I turned and gave Maggie a dead stare. “Oh, dear,” she said and pursed her lips.
But last year, something changed for me. As my mom was dying of cancer, I spent many hours on the road in my car, driving from the Tsawwassen ferry terminal to the ironically named town of Hope, often in the dark and the pouring rain. Listening to most music just made me cry, so I turned to CBC.
The voices were comforting as I drove, week after week, through the winter rain to the hospice, counting telephone poles jutting out of the farming landscape like monstrous crosses. I listened to Barbara Budd and Mary Lou Finlay. Their voices felt like the voices of friends, very smart friends.

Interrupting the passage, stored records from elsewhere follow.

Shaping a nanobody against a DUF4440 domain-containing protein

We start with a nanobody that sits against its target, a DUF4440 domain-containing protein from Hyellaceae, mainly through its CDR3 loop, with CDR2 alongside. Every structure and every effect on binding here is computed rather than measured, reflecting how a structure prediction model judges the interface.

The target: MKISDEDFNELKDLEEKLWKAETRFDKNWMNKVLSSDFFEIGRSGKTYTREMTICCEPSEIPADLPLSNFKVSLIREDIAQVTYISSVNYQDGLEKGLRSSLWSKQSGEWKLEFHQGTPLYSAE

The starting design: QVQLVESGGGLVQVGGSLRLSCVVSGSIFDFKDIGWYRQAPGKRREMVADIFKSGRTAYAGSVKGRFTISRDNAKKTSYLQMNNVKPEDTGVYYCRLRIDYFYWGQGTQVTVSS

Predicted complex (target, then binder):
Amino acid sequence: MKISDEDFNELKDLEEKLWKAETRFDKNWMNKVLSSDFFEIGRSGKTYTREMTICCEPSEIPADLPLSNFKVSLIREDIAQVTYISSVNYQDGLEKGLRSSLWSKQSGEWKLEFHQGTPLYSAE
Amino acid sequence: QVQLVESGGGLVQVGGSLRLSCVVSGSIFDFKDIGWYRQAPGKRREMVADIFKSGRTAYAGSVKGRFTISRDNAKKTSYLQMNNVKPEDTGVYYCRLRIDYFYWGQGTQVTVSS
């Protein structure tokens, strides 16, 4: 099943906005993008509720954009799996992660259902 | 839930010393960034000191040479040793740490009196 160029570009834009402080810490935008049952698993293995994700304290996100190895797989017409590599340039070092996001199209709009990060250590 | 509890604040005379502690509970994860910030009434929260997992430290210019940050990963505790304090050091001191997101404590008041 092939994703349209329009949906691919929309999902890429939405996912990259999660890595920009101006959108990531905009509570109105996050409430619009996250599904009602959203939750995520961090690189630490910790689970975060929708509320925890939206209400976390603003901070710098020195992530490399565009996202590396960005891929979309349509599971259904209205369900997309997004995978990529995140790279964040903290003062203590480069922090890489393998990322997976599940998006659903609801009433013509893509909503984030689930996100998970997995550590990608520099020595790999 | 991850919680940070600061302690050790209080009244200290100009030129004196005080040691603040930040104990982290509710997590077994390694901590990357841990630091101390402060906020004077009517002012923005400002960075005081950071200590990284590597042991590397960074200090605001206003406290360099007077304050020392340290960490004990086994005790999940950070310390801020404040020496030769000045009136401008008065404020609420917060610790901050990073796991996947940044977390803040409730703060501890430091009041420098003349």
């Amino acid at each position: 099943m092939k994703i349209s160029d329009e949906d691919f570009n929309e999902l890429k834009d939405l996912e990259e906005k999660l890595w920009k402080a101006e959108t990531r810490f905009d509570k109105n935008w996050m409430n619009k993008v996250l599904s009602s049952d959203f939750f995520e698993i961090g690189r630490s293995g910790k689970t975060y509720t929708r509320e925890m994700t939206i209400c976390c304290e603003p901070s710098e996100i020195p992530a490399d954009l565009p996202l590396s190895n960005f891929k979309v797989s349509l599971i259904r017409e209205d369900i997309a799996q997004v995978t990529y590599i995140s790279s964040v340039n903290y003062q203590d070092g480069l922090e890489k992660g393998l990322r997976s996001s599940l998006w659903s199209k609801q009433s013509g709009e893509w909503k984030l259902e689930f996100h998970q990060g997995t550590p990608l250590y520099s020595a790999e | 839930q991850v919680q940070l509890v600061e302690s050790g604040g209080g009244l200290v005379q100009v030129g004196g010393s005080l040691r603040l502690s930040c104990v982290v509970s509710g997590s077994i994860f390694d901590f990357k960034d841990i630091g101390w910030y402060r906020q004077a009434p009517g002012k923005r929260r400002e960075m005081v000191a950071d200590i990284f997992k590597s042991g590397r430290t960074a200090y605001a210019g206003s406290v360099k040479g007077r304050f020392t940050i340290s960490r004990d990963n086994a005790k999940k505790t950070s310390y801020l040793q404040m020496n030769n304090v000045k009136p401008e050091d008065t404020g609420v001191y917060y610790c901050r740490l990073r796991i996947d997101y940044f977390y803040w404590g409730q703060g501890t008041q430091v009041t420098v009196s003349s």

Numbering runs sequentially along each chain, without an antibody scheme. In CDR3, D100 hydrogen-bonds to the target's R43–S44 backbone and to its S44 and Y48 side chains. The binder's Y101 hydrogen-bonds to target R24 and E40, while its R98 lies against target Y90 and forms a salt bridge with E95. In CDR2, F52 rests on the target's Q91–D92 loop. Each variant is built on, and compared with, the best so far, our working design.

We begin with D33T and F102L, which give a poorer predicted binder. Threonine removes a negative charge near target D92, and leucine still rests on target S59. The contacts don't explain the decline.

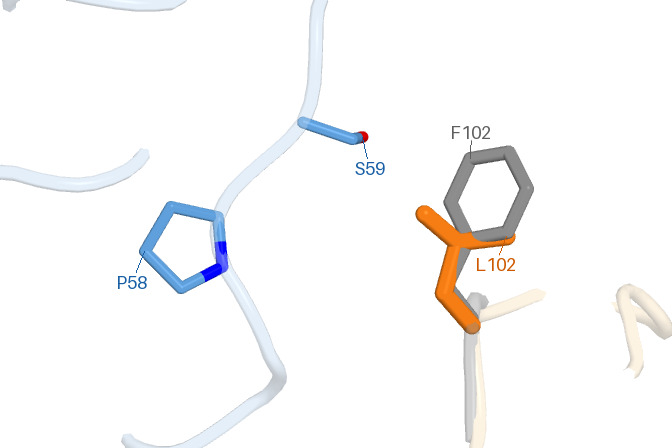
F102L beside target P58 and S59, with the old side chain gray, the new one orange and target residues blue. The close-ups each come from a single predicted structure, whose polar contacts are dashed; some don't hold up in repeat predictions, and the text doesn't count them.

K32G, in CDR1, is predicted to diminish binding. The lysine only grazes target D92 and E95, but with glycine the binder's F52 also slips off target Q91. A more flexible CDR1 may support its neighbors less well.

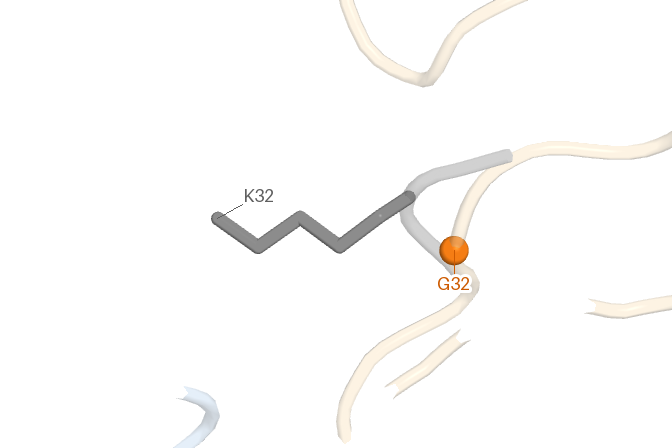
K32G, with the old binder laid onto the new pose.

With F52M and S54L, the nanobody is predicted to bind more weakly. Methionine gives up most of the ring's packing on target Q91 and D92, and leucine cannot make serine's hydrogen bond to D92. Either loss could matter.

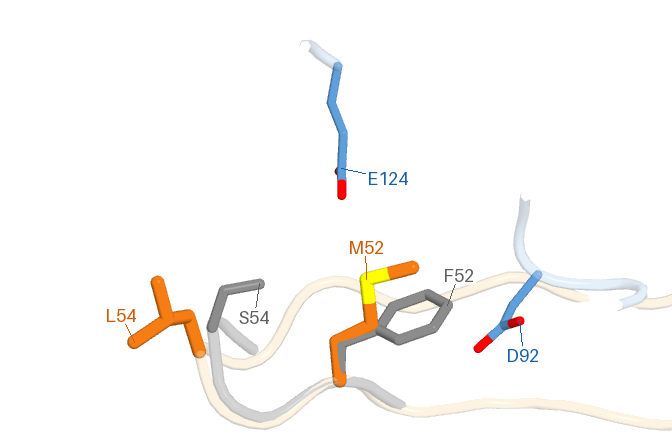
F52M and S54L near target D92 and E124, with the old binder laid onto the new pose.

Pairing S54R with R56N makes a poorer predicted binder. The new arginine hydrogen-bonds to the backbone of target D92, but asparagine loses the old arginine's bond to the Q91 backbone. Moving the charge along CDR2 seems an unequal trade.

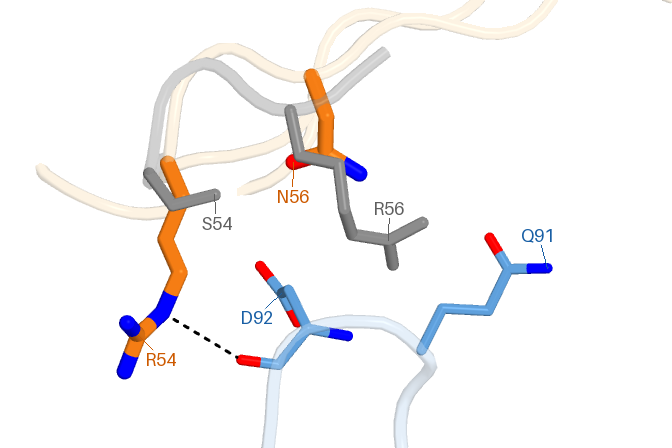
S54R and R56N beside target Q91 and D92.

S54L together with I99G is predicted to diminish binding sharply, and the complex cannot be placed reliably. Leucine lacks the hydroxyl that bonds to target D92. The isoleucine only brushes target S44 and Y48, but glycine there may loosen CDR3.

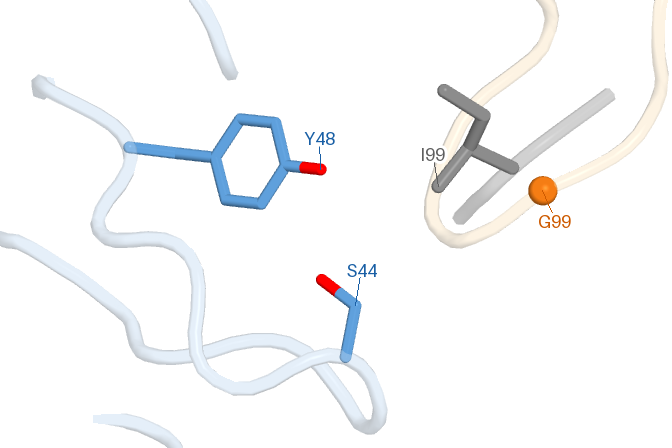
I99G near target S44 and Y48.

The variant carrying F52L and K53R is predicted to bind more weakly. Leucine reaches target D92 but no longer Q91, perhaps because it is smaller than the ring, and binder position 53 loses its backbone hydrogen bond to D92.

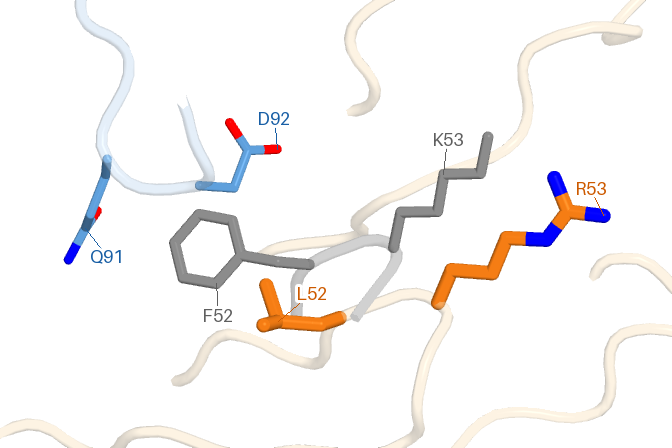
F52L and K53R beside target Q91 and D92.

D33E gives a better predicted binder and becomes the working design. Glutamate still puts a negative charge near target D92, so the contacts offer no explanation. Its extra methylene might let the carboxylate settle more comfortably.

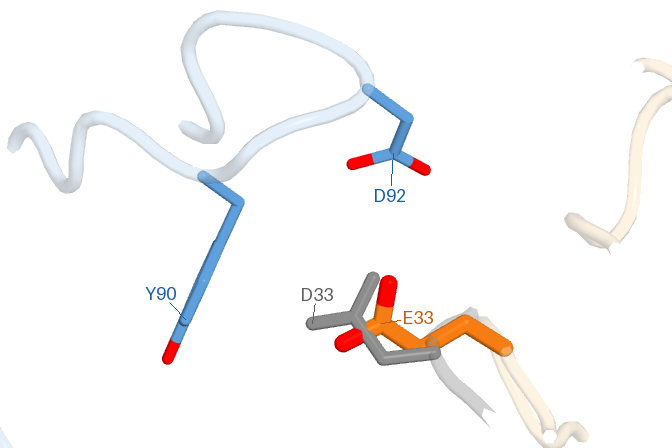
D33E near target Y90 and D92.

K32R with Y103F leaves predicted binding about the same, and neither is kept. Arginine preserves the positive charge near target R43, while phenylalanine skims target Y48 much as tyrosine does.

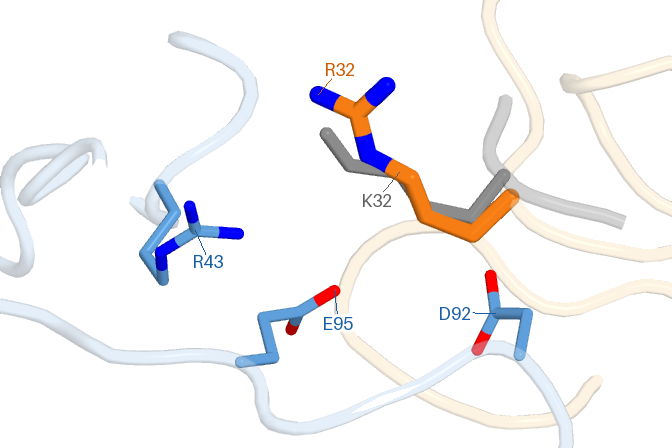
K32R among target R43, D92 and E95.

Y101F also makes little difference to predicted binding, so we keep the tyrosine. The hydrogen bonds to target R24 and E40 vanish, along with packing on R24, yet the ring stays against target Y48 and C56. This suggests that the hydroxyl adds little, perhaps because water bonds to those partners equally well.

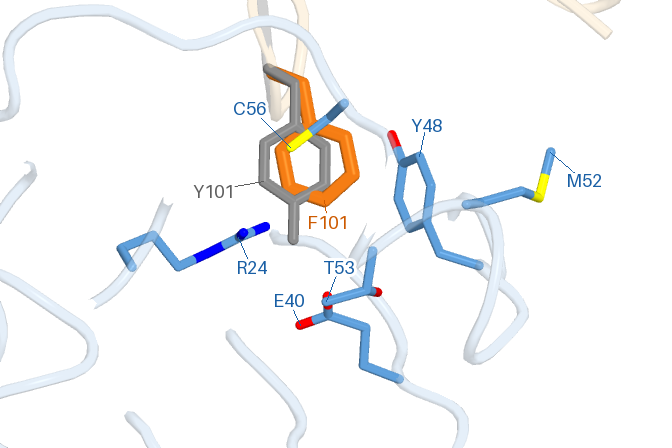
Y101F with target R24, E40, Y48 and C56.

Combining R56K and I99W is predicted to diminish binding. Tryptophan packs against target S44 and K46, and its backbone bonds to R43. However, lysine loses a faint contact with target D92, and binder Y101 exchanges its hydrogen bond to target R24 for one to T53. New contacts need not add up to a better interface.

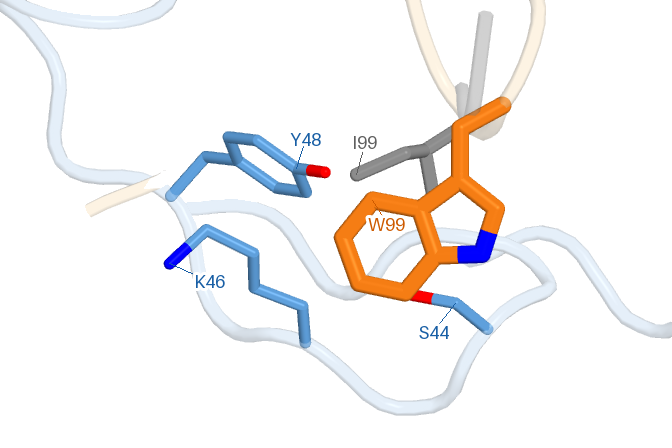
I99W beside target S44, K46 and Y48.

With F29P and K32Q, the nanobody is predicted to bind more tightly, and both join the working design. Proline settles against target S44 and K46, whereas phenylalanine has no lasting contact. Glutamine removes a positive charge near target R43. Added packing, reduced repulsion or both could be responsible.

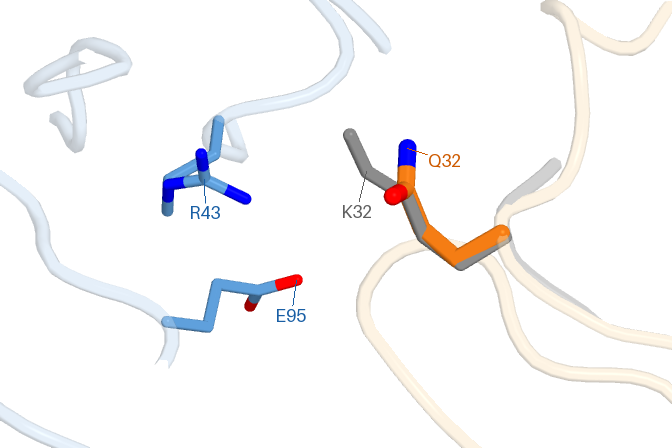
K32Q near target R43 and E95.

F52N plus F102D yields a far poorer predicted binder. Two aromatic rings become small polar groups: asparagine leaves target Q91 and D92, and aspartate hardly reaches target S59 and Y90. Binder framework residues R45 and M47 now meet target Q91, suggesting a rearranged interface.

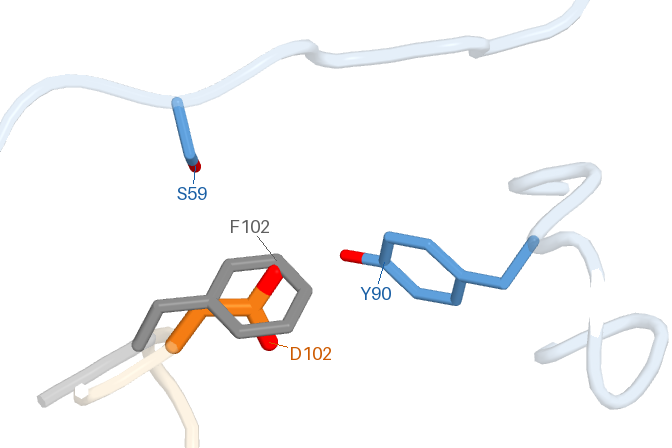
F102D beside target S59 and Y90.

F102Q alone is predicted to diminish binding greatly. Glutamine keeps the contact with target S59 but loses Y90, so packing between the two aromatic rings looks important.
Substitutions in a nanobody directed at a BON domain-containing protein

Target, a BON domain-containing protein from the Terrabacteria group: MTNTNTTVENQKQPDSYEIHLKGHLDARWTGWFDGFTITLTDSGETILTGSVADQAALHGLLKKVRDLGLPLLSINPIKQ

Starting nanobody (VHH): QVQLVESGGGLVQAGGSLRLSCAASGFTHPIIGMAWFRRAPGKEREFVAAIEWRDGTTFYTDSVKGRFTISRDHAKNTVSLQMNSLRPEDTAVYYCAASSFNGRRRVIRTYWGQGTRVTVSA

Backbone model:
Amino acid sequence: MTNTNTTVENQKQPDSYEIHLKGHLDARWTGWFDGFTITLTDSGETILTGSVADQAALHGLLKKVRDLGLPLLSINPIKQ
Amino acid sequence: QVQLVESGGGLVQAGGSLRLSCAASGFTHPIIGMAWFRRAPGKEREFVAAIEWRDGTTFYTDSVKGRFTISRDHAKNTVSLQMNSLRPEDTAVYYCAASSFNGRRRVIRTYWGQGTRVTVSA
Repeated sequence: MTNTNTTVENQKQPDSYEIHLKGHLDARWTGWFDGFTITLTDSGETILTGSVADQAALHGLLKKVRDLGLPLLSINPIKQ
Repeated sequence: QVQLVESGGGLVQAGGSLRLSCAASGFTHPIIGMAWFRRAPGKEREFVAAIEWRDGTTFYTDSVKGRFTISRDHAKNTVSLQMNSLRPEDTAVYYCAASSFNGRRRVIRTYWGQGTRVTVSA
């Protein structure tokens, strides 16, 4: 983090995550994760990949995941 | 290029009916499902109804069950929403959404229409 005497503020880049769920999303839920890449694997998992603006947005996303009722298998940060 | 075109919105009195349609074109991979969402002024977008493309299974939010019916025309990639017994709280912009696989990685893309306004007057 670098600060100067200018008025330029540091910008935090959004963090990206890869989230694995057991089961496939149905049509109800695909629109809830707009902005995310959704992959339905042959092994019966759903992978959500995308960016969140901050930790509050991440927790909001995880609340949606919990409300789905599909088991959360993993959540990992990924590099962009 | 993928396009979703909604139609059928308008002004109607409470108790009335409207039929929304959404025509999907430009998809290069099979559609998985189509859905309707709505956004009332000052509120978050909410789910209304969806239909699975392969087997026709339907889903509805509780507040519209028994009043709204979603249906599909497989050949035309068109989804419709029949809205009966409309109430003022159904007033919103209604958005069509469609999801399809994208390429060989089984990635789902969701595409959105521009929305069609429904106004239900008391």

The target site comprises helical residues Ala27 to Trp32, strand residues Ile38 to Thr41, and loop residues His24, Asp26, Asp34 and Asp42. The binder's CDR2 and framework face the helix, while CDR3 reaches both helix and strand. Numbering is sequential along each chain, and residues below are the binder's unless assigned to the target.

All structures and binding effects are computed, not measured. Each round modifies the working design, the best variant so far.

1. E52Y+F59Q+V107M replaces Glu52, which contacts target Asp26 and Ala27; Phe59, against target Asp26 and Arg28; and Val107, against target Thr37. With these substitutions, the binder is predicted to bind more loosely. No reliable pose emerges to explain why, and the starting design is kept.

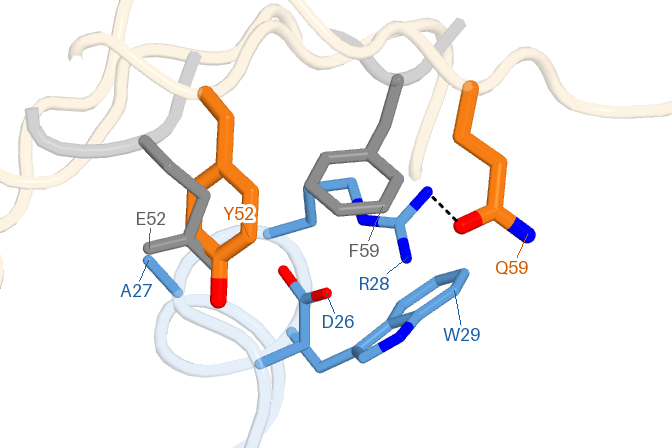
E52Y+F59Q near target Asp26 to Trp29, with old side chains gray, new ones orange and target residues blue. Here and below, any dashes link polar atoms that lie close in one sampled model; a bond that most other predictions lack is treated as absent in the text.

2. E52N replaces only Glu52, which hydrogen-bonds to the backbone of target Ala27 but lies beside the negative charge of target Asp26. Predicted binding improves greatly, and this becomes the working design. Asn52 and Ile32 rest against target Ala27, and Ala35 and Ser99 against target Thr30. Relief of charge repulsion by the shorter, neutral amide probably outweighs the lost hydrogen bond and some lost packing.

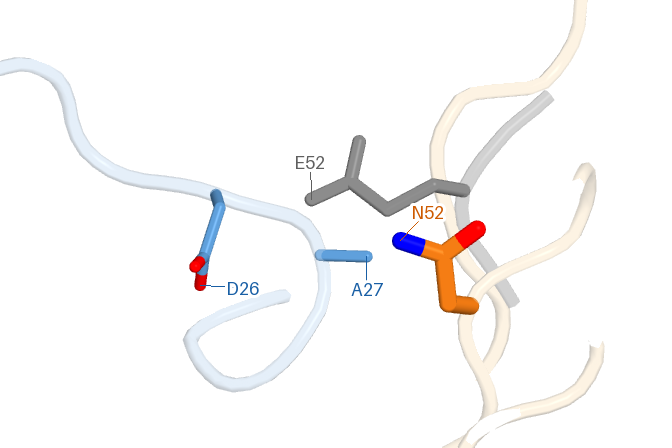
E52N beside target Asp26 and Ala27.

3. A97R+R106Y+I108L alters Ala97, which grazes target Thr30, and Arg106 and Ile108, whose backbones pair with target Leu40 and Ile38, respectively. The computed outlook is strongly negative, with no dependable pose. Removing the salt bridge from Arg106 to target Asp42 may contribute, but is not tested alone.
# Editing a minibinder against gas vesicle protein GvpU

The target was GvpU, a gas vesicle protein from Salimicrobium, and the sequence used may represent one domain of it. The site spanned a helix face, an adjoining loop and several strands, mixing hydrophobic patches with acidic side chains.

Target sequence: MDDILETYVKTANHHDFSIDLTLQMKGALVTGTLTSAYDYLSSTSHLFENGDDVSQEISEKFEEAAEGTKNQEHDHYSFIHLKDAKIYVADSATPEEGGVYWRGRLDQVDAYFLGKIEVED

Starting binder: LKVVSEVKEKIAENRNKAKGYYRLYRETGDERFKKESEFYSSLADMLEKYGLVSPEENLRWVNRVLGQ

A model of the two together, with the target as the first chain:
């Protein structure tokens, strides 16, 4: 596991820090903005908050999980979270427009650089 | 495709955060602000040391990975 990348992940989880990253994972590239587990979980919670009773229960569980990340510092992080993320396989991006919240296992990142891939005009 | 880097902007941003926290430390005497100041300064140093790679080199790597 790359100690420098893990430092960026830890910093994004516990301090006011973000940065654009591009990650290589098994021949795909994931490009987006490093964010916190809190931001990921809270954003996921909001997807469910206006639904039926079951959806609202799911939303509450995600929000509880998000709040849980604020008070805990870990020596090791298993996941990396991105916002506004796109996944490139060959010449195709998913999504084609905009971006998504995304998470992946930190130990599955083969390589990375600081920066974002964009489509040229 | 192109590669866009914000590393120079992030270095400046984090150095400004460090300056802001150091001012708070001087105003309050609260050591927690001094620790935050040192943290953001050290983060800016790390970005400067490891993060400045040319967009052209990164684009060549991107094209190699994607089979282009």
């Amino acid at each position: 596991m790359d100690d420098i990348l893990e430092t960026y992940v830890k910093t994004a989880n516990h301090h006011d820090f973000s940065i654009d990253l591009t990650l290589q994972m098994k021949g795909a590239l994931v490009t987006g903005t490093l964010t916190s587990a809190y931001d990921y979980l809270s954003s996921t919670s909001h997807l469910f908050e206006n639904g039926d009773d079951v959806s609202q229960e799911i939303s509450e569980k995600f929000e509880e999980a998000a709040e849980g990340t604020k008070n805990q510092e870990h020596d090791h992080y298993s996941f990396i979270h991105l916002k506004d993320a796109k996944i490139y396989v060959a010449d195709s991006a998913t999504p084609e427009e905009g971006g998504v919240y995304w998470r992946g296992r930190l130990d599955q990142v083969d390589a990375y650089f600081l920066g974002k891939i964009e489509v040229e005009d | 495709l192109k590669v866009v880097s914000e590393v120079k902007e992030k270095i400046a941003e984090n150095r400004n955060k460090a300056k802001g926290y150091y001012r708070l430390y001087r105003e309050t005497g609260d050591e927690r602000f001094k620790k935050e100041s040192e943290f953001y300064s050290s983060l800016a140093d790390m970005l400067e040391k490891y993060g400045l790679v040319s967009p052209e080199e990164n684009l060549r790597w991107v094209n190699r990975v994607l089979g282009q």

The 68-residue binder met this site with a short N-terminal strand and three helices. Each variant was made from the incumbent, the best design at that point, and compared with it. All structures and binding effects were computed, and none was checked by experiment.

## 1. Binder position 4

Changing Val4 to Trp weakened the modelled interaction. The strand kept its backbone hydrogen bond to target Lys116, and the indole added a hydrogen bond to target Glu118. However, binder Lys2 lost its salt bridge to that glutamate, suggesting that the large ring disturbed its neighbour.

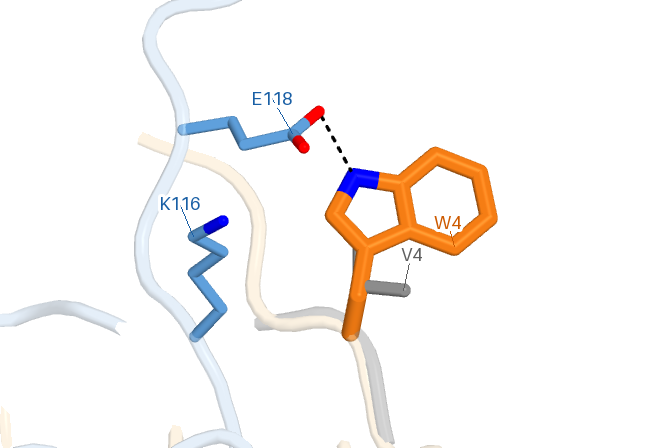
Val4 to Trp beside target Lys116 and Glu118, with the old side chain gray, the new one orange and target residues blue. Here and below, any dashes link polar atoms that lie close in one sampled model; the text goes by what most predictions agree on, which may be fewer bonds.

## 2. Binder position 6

I began to appreciate radio documentaries and how sound is so powerful to story — someone clearing their throat, rainfall, heels on the pavement, a barking dog, a breath. Depending on the time of day I would often tune into The Current with Anna Maria Tremonti (I can’t live without it now!), Quirks & Quarks with Bob McDonald and, well, almost everything. I hate to admit it, but I even listen at work. When some old guy is on the radio banging on a heritage fiddle, I listen.
“Ah, Canadian heritage,” I think to myself, secretly wondering what the hell is happening to me. Sometimes I change the station for a while and check out Kings of Leon on The Zone just to prove it isn’t an “age thing”.
At first, I wouldn’t admit to anyone that I listened to CBC Radio. After all, I’d spent so many years dissing it. So I began to play a game. When all the CBC-lovers would gather to talk over the morning’s edition of The Current, I’d chime in with my secret knowledge.
“How did you know that?” they would ask.
“Oh, I just heard it somewhere,” I’d say with a grin. People thought my IQ had gone up. It was nice.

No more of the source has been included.